DATA FOR REVIEW:
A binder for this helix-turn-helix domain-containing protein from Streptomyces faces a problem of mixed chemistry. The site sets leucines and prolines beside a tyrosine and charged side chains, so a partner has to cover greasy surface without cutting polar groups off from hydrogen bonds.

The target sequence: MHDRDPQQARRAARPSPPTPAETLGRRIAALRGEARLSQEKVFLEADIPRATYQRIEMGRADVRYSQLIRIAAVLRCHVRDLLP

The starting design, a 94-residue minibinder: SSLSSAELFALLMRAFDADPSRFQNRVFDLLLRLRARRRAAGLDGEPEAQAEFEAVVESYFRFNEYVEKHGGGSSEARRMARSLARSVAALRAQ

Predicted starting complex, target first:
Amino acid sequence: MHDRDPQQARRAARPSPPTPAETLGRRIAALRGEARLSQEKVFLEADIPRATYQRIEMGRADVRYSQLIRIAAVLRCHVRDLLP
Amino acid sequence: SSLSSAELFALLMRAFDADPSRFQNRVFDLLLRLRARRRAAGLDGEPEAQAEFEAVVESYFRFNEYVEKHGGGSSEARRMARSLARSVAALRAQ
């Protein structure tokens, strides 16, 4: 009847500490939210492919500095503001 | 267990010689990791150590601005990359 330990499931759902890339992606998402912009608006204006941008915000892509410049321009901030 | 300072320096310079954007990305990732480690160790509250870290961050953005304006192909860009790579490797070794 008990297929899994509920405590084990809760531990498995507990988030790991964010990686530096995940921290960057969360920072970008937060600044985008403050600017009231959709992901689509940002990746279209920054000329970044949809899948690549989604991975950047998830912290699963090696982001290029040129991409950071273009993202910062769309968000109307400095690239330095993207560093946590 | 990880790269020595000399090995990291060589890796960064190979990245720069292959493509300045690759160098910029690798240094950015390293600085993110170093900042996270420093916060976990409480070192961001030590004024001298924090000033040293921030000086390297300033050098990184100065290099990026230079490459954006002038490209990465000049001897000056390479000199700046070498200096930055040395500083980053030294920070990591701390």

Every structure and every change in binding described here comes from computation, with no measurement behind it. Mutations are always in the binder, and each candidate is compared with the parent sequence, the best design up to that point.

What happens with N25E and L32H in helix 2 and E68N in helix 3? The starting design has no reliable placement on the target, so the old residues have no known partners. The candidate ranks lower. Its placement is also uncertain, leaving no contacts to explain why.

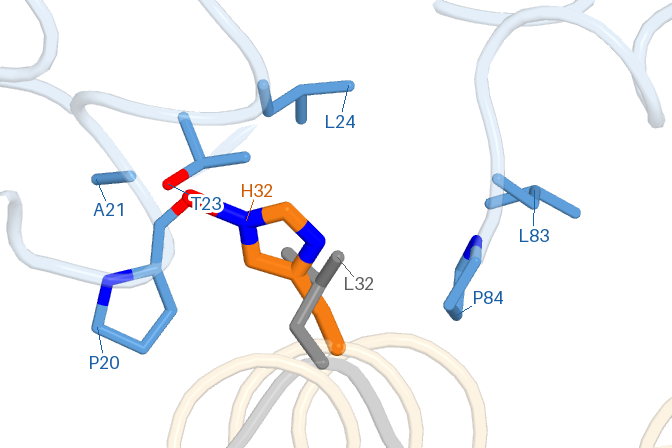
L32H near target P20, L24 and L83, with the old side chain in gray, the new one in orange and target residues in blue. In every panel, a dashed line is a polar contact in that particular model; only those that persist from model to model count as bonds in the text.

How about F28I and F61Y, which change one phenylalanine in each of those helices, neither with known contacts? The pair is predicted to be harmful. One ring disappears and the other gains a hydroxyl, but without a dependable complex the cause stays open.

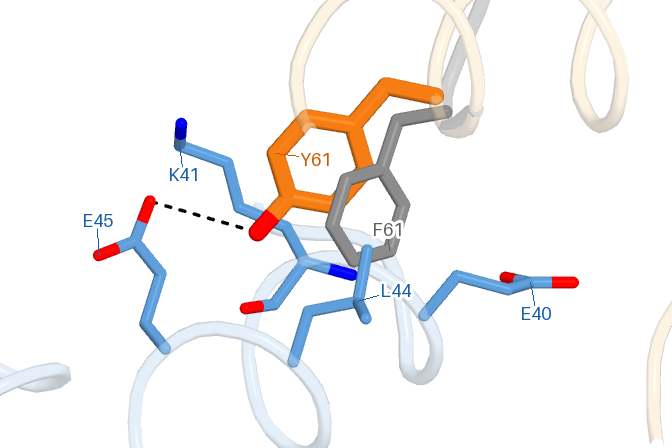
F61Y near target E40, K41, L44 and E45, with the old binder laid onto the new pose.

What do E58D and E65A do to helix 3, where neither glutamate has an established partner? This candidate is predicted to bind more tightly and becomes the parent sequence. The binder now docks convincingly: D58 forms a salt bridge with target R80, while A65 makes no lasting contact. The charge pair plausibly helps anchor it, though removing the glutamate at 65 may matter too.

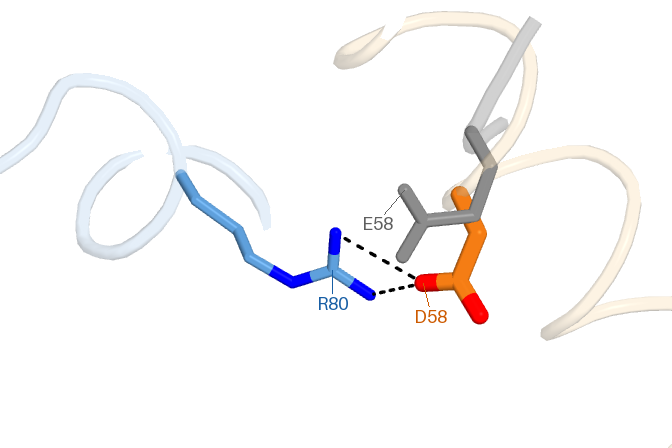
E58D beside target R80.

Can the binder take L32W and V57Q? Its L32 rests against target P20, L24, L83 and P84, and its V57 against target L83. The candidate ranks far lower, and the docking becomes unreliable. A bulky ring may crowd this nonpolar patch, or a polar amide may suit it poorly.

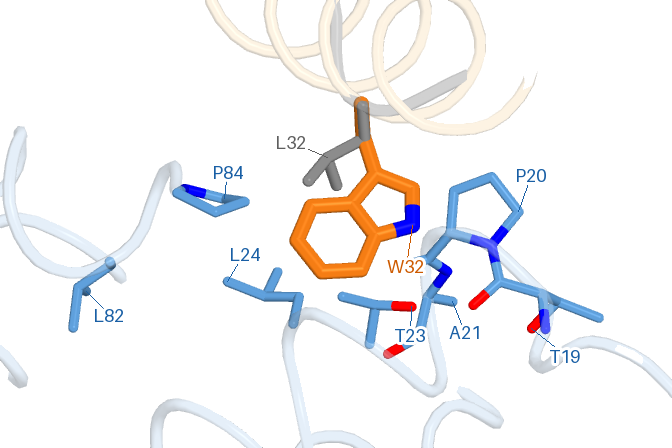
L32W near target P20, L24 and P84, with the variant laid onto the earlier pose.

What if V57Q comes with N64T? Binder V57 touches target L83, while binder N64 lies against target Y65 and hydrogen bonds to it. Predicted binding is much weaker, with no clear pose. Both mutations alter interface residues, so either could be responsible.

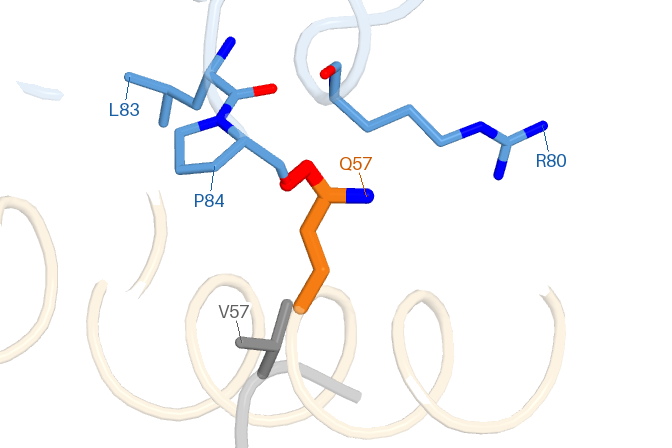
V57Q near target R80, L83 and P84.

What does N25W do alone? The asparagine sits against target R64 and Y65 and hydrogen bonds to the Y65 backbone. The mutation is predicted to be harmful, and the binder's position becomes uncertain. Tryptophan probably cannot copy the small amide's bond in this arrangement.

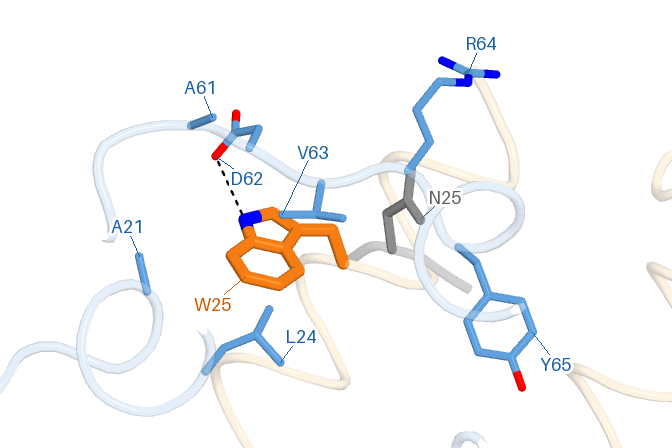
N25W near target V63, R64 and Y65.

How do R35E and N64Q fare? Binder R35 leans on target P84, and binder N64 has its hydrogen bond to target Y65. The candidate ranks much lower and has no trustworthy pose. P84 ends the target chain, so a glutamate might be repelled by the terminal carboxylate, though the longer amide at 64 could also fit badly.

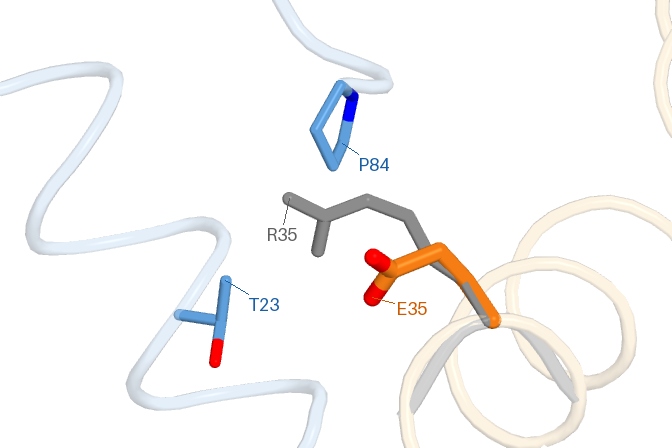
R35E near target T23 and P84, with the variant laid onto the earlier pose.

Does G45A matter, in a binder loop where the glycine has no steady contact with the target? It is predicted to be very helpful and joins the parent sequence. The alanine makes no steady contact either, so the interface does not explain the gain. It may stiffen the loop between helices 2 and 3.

* * *

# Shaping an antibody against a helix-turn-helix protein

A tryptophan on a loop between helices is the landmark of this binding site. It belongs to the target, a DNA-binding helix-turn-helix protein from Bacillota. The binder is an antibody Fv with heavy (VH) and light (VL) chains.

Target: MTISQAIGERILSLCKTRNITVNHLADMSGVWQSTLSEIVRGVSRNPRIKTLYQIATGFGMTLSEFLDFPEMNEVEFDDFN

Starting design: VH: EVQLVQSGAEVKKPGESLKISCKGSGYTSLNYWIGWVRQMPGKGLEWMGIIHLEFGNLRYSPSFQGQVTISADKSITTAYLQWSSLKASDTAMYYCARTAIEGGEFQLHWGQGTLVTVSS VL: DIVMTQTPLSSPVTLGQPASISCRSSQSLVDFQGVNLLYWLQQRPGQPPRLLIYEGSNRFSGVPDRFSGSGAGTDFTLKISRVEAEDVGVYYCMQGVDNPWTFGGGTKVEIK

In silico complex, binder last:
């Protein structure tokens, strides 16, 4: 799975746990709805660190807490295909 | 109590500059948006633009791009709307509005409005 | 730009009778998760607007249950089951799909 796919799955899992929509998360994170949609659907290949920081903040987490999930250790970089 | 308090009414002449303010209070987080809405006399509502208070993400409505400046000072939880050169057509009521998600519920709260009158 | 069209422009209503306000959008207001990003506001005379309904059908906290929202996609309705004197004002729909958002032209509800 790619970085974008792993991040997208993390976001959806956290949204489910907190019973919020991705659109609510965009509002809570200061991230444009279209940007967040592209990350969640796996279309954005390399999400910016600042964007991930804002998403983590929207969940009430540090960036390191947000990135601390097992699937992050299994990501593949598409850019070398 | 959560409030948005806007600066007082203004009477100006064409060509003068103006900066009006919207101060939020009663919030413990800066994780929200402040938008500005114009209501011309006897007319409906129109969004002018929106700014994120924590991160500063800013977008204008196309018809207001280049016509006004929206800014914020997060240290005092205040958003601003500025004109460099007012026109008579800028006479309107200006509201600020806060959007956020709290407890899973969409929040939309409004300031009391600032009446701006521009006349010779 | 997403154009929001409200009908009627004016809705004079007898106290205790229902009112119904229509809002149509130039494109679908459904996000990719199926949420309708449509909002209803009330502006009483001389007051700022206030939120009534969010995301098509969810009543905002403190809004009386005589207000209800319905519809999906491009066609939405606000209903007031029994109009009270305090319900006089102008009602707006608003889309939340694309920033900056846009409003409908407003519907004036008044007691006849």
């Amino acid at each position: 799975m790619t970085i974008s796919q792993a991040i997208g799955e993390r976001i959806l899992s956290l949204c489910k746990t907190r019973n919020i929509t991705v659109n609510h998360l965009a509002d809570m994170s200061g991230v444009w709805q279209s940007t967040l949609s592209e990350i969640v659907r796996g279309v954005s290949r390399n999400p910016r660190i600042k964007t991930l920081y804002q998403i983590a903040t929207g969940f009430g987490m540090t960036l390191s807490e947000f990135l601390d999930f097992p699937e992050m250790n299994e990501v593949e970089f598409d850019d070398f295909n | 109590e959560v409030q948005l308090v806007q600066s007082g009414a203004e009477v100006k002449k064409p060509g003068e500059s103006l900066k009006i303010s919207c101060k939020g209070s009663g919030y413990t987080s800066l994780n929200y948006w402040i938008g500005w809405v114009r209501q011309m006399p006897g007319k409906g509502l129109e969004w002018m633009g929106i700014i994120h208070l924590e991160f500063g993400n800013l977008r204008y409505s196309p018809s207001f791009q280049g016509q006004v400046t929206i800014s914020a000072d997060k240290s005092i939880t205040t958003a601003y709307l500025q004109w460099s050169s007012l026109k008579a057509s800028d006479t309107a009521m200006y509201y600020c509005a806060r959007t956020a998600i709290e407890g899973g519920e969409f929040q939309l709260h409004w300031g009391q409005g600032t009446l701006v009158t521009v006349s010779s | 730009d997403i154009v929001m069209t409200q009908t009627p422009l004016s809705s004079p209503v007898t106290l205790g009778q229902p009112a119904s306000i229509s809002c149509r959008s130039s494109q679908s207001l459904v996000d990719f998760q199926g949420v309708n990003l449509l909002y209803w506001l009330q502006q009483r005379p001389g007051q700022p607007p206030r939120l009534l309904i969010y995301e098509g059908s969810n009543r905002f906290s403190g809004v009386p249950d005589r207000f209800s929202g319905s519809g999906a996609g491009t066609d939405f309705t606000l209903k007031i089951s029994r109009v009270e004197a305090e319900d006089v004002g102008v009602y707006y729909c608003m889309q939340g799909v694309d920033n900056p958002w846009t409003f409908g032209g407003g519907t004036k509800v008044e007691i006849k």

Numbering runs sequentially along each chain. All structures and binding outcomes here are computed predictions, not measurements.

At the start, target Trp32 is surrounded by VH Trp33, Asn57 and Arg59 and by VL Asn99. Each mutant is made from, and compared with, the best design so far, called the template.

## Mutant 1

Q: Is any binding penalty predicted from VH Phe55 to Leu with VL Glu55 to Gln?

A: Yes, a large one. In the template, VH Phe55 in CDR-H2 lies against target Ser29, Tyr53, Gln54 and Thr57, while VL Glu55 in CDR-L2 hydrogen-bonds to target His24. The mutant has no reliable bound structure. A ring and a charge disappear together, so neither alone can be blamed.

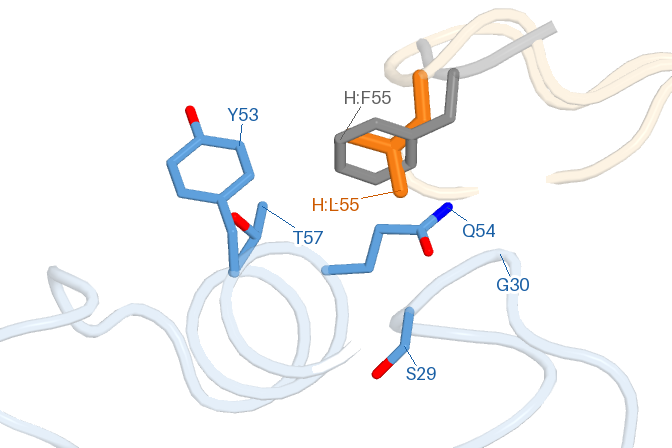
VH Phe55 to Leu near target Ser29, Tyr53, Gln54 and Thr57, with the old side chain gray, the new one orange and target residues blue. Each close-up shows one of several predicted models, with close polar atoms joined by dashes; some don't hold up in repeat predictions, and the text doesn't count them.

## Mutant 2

...

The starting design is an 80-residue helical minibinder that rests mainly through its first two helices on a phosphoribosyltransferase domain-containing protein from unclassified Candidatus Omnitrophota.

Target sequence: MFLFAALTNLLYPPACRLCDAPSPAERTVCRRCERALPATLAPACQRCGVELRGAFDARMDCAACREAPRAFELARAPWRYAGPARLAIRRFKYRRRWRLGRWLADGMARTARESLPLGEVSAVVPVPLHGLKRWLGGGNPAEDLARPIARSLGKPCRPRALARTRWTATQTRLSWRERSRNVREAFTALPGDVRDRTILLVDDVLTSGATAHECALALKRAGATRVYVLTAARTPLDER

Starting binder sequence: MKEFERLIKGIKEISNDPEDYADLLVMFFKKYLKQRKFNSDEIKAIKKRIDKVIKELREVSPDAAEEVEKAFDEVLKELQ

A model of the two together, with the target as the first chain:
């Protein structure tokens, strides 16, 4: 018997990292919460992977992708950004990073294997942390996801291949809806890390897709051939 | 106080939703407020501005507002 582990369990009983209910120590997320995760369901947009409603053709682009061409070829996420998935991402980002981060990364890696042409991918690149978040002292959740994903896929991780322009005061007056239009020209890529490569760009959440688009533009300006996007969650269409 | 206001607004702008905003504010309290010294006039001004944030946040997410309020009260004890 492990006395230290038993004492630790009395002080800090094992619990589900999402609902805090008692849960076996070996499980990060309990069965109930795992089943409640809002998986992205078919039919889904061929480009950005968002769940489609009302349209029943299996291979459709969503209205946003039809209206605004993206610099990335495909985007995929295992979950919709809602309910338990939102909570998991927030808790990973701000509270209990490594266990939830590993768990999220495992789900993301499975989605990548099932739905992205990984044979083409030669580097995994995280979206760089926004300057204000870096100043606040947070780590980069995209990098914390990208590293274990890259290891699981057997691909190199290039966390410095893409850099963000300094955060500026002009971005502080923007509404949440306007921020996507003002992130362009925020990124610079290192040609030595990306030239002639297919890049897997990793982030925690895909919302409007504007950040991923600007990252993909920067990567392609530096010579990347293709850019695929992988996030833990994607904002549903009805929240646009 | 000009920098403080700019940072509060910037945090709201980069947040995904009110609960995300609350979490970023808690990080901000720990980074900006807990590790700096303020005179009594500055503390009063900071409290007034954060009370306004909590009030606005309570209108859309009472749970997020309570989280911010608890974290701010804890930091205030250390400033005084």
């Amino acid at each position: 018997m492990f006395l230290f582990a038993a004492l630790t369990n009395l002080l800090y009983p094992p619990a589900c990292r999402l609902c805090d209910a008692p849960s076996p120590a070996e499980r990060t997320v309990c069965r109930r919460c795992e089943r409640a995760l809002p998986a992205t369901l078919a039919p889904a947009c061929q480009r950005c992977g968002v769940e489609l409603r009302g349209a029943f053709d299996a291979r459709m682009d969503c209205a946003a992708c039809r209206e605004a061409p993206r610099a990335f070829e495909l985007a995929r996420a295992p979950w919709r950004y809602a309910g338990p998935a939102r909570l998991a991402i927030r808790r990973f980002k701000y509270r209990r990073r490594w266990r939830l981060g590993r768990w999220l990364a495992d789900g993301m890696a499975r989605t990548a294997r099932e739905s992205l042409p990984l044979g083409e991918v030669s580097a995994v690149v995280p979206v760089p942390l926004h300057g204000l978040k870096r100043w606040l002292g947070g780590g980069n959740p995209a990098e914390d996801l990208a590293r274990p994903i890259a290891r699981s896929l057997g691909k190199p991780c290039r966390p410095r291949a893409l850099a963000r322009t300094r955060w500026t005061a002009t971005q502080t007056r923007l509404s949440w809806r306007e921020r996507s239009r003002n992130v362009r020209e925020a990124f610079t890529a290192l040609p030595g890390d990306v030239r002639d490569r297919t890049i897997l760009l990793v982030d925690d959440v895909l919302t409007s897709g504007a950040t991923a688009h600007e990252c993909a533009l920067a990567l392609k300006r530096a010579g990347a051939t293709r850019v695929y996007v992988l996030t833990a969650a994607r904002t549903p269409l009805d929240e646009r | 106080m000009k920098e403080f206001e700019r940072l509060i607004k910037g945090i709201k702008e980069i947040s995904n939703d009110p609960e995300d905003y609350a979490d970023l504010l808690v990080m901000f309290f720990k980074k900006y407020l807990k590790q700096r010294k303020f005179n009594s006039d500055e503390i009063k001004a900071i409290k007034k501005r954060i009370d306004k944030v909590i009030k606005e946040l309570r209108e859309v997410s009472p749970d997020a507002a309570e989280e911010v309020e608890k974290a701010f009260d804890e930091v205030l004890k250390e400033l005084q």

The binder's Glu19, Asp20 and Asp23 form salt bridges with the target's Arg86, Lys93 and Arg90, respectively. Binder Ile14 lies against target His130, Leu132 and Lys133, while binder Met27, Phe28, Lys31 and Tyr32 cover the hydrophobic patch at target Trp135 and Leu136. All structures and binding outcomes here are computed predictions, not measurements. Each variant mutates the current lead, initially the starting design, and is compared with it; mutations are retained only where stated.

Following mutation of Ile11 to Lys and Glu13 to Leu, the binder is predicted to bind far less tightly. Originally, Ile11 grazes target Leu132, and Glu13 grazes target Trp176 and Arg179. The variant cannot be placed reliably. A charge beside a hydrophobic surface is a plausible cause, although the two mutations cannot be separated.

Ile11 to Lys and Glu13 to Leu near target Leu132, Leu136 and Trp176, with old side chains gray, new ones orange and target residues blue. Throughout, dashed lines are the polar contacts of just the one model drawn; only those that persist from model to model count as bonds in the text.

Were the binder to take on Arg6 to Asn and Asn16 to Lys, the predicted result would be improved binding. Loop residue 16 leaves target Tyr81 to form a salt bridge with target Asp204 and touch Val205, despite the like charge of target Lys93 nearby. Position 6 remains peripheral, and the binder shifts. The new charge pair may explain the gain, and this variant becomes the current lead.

ACTIVITY: Check every line of the entries above for the word "pair" and report how many lines contain it, giving the number only.

ANSWER: 3